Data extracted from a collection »
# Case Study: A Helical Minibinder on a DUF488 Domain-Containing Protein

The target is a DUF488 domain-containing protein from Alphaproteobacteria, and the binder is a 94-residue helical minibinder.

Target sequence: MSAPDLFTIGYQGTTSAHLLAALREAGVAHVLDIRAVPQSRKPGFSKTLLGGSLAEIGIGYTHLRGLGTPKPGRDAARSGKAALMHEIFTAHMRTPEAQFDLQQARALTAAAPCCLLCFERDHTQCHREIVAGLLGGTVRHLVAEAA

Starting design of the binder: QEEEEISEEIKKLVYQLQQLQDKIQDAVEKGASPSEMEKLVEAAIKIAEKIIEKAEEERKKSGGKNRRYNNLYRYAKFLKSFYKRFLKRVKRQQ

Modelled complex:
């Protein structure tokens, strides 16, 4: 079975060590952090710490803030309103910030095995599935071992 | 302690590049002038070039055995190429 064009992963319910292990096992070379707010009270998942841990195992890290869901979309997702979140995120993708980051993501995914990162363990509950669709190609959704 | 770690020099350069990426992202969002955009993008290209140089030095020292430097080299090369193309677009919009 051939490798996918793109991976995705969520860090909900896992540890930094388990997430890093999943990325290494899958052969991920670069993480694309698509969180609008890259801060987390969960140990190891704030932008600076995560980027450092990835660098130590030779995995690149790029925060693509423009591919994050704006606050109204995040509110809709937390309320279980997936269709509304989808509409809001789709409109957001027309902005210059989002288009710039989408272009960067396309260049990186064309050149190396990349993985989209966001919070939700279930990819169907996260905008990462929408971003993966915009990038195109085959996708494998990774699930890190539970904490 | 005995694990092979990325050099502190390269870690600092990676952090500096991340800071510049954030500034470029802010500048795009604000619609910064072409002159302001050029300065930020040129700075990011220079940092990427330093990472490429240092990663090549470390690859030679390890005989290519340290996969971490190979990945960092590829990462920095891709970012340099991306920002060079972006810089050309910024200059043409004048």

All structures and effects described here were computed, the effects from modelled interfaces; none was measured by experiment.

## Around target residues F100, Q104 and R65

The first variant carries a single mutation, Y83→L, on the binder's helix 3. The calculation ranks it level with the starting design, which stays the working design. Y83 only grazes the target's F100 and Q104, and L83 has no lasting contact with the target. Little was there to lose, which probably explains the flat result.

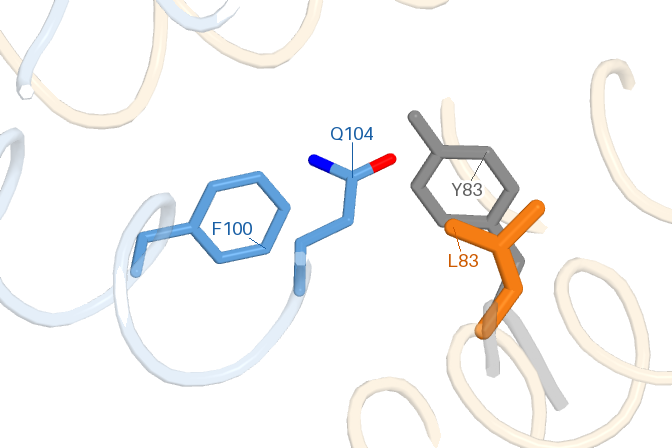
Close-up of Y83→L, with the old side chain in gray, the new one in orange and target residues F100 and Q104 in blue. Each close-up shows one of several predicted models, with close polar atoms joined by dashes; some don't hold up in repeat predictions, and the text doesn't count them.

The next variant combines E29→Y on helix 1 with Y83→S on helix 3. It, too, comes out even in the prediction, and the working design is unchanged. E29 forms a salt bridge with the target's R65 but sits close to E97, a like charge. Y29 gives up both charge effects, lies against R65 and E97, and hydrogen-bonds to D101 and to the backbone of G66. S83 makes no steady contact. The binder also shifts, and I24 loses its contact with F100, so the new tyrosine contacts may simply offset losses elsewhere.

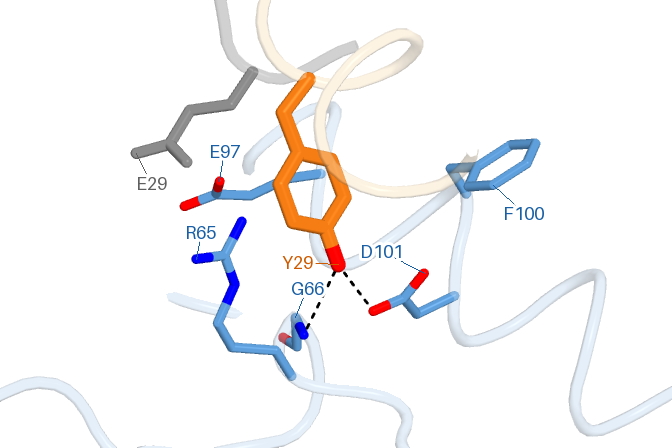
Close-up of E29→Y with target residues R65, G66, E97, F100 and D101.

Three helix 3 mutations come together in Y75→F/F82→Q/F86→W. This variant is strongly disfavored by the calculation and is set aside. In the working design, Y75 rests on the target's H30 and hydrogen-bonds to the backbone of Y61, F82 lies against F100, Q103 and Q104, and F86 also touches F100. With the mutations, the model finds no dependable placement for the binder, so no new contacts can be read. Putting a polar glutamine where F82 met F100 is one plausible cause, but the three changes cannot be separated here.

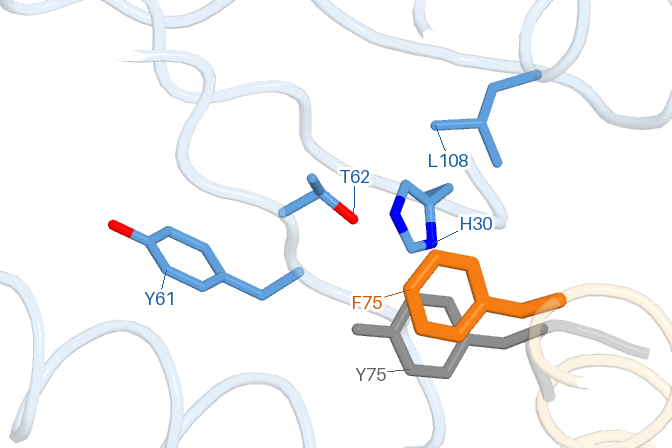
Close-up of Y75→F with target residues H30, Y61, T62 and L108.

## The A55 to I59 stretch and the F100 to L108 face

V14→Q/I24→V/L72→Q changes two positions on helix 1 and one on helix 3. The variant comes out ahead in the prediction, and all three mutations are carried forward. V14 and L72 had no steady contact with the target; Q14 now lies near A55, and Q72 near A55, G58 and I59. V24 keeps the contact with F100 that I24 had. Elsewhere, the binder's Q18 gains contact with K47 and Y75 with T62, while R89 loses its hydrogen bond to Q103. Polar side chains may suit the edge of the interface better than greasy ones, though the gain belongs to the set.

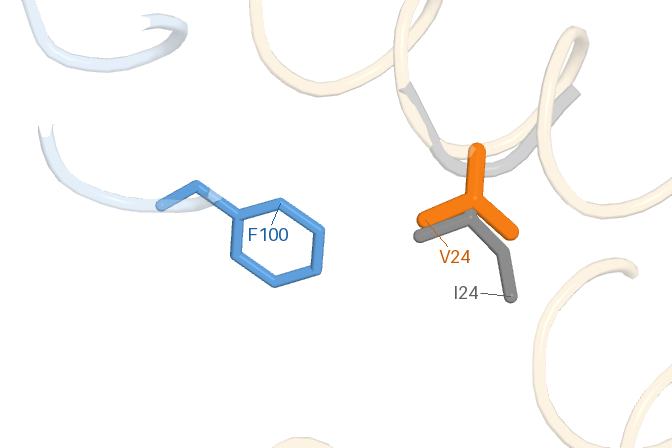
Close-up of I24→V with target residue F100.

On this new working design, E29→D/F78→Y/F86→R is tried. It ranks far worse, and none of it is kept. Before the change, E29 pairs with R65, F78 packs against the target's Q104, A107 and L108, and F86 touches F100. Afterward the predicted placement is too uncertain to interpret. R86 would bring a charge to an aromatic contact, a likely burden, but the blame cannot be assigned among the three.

WHAT NEEDS TO BE DONE » Leave every picture out, and repeat exactly the lines from the one containing "## The A55 to" through the last line of the entries, both ends included.

OUTPUT »
## The A55 to I59 stretch and the F100 to L108 face

V14→Q/I24→V/L72→Q changes two positions on helix 1 and one on helix 3. The variant comes out ahead in the prediction, and all three mutations are carried forward. V14 and L72 had no steady contact with the target; Q14 now lies near A55, and Q72 near A55, G58 and I59. V24 keeps the contact with F100 that I24 had. Elsewhere, the binder's Q18 gains contact with K47 and Y75 with T62, while R89 loses its hydrogen bond to Q103. Polar side chains may suit the edge of the interface better than greasy ones, though the gain belongs to the set.

Close-up of I24→V with target residue F100.

On this new working design, E29→D/F78→Y/F86→R is tried. It ranks far worse, and none of it is kept. Before the change, E29 pairs with R65, F78 packs against the target's Q104, A107 and L108, and F86 touches F100. Afterward the predicted placement is too uncertain to interpret. R86 would bring a charge to an aromatic contact, a likely burden, but the blame cannot be assigned among the three.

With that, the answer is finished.